EUOBSERVER / BRUSSELS - The European Commission keeps repeating promises there will be no rerun of last winter's EU gas crisis, but some analysts say lack of transparency in Russia-Ukraine gas contracts and political instability in Ukraine give cause for concern.

"It's completely clear for me that this year we will have no difficulties with gas transit toward the European market," energy commissioner Andris Piebalgs said on Wednesday (18 October) night, while standing next to a smiling Ukraine energy minister, Yuri Boyko, in Brussels.

Mr Piebalgs' latest assurance comes after he visited in early October the largest gas storage facility in Europe, located in Lower Saxony, Germany, and pronounced the tanks to be "full." The same week, a meeting of EU gas experts in Brussels concluded "there is no immediate need for concern."

Meanwhile, Ukraine Prime Minister Viktor Yanukovych on Wednesday unveiled an amicable deal on soft price hikes with Moscow that will see Kiev pay just $130 per thousand cubic metres of gas from Russia in 2007 compared to a European market price of $250.

Energy minister Boyko declared the country's transit pipelines are in "perfect" working order and signed up to an EU-Ukraine plan to install special counting stations on Ukraine's borders for transparency on how much gas comes in from Russia and how much goes out to the EU.

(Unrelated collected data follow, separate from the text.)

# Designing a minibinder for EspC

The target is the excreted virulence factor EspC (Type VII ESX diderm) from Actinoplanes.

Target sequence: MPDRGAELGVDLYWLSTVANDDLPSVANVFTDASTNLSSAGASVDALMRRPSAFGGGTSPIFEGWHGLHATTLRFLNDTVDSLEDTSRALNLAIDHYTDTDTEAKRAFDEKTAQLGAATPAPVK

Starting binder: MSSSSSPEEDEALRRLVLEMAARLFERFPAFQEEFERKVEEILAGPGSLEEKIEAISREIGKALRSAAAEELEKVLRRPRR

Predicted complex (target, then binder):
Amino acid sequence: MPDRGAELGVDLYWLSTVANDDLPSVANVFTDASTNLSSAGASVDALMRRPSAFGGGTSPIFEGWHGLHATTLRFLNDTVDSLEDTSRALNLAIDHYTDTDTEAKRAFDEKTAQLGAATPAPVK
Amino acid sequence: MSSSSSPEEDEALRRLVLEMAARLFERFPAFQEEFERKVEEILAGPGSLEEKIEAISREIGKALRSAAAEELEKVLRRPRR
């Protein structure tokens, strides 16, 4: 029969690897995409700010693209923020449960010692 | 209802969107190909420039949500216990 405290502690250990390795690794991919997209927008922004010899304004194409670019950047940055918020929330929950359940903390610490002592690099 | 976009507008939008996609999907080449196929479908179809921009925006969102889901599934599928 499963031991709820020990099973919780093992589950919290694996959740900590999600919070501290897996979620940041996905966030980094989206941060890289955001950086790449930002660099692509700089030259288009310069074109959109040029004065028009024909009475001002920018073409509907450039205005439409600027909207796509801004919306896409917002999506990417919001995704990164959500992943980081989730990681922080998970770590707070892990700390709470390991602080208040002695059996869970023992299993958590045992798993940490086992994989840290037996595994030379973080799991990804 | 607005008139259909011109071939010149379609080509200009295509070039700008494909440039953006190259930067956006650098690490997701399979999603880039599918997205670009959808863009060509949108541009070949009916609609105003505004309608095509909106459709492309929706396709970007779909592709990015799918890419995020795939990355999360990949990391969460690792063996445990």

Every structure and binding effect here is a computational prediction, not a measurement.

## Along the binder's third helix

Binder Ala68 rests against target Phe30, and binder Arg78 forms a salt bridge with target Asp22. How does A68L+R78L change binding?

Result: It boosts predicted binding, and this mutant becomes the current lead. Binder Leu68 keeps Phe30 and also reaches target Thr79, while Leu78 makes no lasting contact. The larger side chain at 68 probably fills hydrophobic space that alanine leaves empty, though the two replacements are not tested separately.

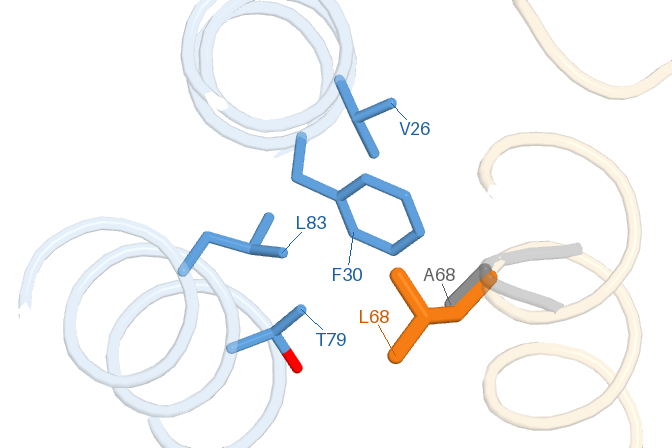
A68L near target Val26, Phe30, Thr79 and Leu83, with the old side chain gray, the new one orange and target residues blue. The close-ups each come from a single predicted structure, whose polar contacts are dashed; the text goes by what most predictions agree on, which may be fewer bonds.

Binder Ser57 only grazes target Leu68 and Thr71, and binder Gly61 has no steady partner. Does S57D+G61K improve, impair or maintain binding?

For its part, Russia has written off last January's gas crisis as a "hiccup" and says EU energy security fears have an "artificial" air. "The pipelines were built something like 35 years ago and for those 35 years, even through the darkest years of the Cold War, nobody worried about depending on Russian energy supplies," Russia's EU ambassador Vladimr Chizhov stated.
But some experts at leading EU think-tank CEPS are concerned about lack of transparency surrounding the key Russia-Ukraine $130 deal, which was signed between the Swiss-registered Russian-Ukrainian joint venture, RosUkrEnergo and Russian-Ukrainian joint venture UkrGasEnergo.

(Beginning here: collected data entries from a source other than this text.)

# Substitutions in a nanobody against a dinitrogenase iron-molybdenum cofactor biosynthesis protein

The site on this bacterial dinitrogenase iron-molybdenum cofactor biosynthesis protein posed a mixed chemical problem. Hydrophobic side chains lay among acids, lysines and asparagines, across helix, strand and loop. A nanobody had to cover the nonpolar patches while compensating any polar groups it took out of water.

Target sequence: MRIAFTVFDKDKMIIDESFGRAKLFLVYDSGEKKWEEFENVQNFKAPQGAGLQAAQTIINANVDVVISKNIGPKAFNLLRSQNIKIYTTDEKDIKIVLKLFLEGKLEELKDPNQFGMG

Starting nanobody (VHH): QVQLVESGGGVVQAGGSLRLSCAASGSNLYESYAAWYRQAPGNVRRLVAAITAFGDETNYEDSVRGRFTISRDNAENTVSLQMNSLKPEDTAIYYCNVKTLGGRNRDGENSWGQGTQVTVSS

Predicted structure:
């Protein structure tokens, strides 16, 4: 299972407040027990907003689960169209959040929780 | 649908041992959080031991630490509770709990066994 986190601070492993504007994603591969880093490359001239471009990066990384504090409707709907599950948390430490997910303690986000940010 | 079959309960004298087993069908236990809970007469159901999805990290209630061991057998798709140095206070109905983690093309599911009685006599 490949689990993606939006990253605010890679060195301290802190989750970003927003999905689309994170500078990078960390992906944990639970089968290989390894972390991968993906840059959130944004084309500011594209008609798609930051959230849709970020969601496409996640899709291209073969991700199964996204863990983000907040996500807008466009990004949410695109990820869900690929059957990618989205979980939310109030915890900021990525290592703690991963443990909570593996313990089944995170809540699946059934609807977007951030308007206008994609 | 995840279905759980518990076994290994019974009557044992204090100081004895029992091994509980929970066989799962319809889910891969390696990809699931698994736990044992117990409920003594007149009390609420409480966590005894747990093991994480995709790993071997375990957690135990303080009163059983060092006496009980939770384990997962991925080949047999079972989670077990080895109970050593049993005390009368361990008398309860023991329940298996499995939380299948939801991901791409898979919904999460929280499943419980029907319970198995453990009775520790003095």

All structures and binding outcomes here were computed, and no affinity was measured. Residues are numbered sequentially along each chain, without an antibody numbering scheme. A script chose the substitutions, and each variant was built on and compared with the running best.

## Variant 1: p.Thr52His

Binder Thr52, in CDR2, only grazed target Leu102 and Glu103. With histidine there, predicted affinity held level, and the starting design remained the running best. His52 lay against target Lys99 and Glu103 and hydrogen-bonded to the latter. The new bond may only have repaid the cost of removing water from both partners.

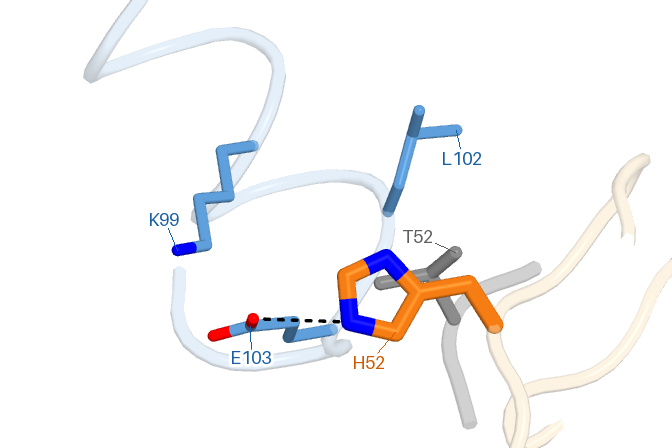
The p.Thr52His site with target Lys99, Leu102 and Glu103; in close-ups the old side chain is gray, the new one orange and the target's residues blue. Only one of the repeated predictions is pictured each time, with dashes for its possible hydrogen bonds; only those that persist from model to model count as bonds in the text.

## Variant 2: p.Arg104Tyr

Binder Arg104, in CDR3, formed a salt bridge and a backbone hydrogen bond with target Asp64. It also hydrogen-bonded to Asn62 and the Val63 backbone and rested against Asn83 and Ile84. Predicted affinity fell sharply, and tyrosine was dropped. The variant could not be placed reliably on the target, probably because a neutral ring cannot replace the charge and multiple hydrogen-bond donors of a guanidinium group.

"If Yanukovych is expressing himself in a well-authorised manner, if he really has an agreement...I would expect this to stick," CEPS senior analyst Michael Emerson told EUobserver. "But let's have the agreement out on the table. Let's see who signed it and what it says."

Russian gas is a highly sensitive issue in Kiev, with the Kremlin's decision to give Yanukovych a soft $130 deal widely seen as a signal to Ukrainian society that it is better off sticking with Russia-compliant, anti-NATO leaders if it wants to stay warm.

"When you have a government that is opposed to the president on key issues, it's not a stable situation," CEPS' Mr Emerson warned.